* [WORK TO COMPLETE]: Needed from the entries below: every line that holds the word "Candidate".

Stored items:
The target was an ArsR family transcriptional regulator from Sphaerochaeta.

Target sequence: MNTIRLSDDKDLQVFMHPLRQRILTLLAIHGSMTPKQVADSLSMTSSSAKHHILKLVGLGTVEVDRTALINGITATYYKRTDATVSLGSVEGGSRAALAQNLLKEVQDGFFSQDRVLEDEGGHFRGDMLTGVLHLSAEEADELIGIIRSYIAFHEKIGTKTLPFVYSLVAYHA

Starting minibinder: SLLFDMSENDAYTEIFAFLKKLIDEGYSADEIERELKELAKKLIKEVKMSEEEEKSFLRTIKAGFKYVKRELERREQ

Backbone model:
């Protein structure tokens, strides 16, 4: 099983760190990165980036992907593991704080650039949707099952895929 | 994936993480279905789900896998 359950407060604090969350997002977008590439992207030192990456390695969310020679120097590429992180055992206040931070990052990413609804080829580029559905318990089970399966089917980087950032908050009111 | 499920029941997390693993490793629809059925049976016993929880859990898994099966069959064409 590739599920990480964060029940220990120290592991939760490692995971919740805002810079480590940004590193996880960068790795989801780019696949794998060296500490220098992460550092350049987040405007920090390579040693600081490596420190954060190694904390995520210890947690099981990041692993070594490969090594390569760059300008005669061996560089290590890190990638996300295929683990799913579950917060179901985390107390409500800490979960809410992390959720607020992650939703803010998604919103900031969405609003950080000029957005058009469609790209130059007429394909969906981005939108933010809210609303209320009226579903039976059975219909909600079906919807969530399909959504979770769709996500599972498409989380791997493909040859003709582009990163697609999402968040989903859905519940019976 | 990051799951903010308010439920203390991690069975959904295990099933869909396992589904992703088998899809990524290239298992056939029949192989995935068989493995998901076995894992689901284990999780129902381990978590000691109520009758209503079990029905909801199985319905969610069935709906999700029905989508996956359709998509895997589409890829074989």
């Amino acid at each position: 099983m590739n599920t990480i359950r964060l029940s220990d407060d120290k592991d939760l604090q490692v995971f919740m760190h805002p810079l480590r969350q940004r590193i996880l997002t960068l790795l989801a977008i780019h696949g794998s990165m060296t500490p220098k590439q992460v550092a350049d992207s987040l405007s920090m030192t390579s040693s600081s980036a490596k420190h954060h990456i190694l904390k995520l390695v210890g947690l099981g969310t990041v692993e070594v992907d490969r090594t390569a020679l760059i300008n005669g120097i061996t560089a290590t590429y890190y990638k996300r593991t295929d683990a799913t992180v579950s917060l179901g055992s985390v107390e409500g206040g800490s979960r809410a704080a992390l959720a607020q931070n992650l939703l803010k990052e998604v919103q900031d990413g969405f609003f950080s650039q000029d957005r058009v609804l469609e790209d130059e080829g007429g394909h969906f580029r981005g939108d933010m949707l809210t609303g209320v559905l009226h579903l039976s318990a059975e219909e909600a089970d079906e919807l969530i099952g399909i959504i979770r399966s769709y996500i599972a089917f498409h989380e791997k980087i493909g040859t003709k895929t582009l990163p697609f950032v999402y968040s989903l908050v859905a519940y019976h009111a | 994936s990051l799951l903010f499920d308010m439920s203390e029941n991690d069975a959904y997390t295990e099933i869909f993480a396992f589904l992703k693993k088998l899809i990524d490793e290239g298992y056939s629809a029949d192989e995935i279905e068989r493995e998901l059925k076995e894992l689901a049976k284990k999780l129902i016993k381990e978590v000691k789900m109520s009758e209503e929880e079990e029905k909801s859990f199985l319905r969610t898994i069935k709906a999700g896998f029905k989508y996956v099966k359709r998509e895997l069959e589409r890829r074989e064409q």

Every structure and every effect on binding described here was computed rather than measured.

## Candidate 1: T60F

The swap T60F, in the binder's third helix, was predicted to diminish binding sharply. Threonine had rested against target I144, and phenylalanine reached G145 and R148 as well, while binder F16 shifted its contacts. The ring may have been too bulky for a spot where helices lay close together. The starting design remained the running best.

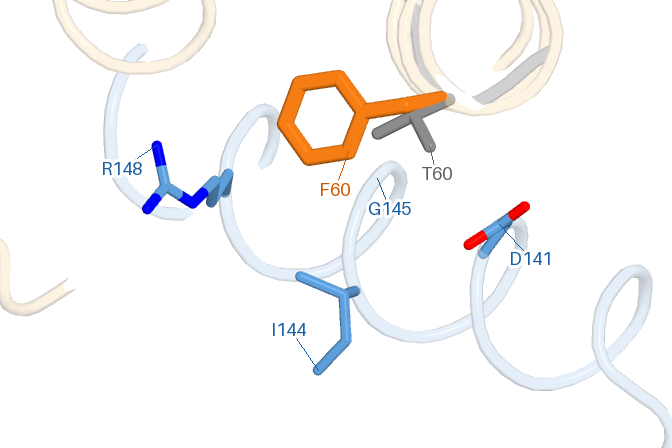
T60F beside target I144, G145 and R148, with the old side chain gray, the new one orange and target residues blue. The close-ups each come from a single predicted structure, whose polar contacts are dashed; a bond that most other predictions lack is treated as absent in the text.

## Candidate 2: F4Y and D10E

* [OUTPUT]:
## Candidate 1: T60F
## Candidate 2: F4Y and D10E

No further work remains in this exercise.